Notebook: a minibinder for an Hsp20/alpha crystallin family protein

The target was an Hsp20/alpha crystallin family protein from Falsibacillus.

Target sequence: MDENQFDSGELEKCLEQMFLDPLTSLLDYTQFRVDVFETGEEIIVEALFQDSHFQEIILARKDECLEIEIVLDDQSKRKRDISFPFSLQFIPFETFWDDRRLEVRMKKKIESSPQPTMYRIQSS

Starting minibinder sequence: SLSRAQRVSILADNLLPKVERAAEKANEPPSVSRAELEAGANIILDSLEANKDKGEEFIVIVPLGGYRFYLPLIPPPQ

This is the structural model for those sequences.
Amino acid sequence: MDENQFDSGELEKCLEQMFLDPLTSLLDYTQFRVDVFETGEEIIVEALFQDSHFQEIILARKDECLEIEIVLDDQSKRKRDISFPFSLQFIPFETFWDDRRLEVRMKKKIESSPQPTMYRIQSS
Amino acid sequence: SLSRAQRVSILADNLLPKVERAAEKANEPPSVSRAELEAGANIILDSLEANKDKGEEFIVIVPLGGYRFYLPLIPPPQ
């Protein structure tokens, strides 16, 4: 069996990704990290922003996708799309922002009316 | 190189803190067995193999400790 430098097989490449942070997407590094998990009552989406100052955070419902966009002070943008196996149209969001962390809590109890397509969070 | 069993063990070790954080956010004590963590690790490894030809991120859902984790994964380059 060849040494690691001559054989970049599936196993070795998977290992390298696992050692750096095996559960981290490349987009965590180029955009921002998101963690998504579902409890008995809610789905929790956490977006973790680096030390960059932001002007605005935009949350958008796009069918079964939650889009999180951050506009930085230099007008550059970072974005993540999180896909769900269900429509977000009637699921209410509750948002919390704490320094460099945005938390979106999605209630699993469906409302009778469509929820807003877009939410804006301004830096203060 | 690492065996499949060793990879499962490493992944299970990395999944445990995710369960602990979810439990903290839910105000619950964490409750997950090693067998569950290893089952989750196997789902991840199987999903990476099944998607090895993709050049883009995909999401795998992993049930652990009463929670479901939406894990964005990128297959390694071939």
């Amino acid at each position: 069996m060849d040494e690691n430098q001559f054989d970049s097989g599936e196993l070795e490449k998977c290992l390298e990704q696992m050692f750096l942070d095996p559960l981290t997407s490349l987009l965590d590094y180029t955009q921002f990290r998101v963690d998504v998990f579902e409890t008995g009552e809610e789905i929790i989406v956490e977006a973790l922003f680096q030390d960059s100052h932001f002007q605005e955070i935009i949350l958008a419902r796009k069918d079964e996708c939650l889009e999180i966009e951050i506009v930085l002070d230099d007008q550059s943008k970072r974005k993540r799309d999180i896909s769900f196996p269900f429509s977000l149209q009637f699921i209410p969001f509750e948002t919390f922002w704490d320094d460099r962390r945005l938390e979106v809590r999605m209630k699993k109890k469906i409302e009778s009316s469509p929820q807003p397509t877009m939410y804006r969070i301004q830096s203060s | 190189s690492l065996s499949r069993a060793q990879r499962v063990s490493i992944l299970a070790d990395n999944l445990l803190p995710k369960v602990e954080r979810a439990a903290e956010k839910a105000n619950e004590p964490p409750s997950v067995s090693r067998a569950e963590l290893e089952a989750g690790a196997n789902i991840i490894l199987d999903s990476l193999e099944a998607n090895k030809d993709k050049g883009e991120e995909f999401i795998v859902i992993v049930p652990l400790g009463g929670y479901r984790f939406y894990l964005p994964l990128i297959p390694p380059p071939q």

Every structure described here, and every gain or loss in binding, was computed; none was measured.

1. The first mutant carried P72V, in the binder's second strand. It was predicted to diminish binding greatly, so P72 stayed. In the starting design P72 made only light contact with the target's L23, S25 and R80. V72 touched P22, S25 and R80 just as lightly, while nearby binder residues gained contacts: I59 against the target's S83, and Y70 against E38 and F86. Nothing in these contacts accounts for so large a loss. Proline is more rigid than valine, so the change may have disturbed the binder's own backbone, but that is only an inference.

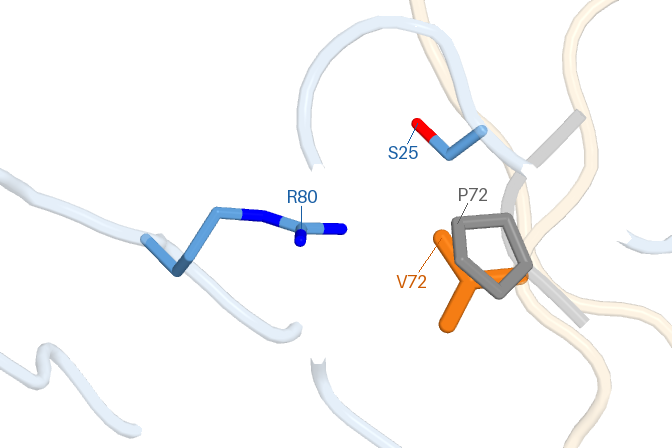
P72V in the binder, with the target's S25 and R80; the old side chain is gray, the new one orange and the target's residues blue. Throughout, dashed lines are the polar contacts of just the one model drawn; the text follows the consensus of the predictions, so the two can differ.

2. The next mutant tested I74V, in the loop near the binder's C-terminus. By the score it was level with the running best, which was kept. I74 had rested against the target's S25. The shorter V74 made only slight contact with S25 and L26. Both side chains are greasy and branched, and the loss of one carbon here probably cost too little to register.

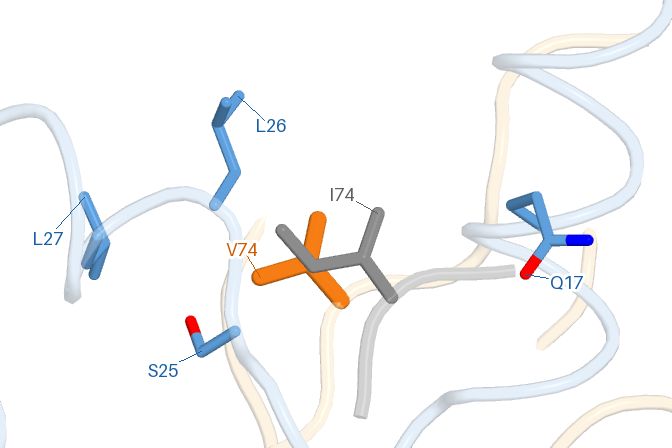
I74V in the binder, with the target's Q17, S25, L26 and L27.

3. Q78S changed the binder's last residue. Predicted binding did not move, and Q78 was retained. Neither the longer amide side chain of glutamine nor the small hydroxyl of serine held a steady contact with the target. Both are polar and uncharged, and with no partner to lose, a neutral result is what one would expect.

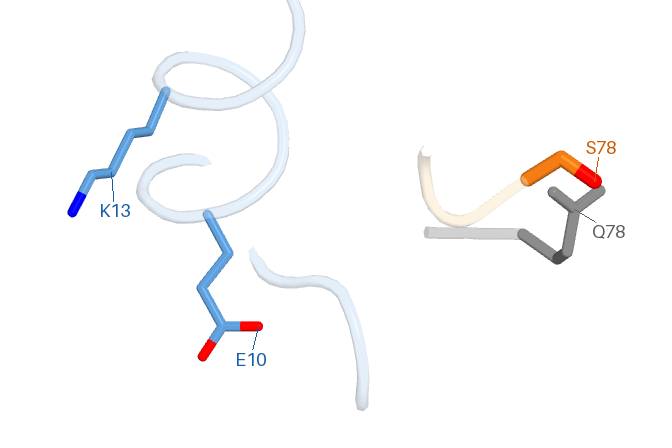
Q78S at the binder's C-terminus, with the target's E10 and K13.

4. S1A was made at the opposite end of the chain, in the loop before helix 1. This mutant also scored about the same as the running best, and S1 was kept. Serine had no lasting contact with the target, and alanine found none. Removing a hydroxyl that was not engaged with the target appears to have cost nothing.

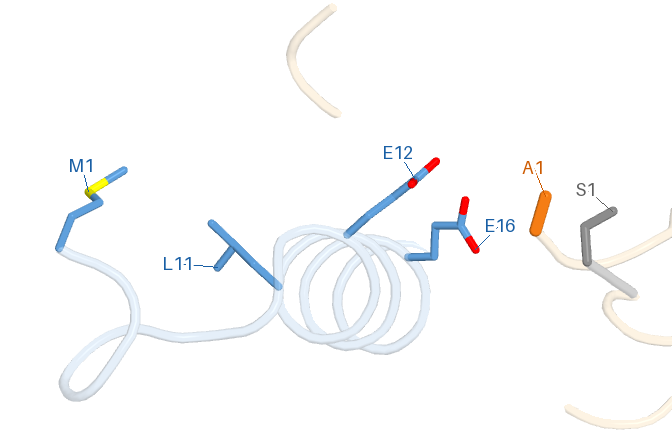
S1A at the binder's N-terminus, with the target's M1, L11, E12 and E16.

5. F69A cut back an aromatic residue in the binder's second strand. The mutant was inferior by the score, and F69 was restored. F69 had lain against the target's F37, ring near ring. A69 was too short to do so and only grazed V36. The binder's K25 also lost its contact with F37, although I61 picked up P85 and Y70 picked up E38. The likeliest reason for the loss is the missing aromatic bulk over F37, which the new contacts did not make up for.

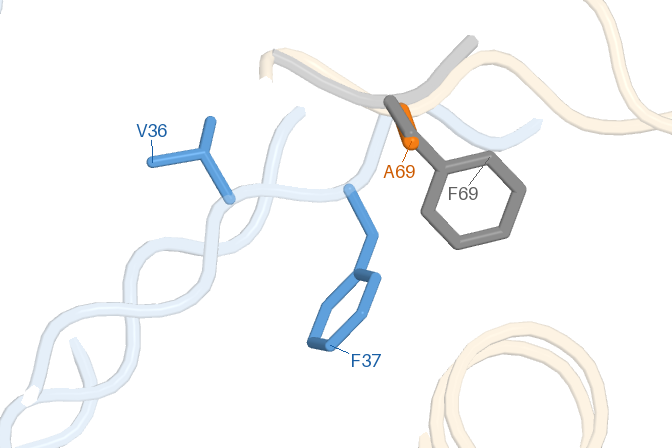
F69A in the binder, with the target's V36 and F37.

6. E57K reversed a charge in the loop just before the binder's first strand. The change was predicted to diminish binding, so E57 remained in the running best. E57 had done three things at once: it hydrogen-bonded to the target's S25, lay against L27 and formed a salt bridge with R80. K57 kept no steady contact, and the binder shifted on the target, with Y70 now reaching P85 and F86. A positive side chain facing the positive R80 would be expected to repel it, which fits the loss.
* * * * * * *
About this exercise — Determine how many lines in the listing above hold "model". Give the number without any other words.

Solution to the problem — 2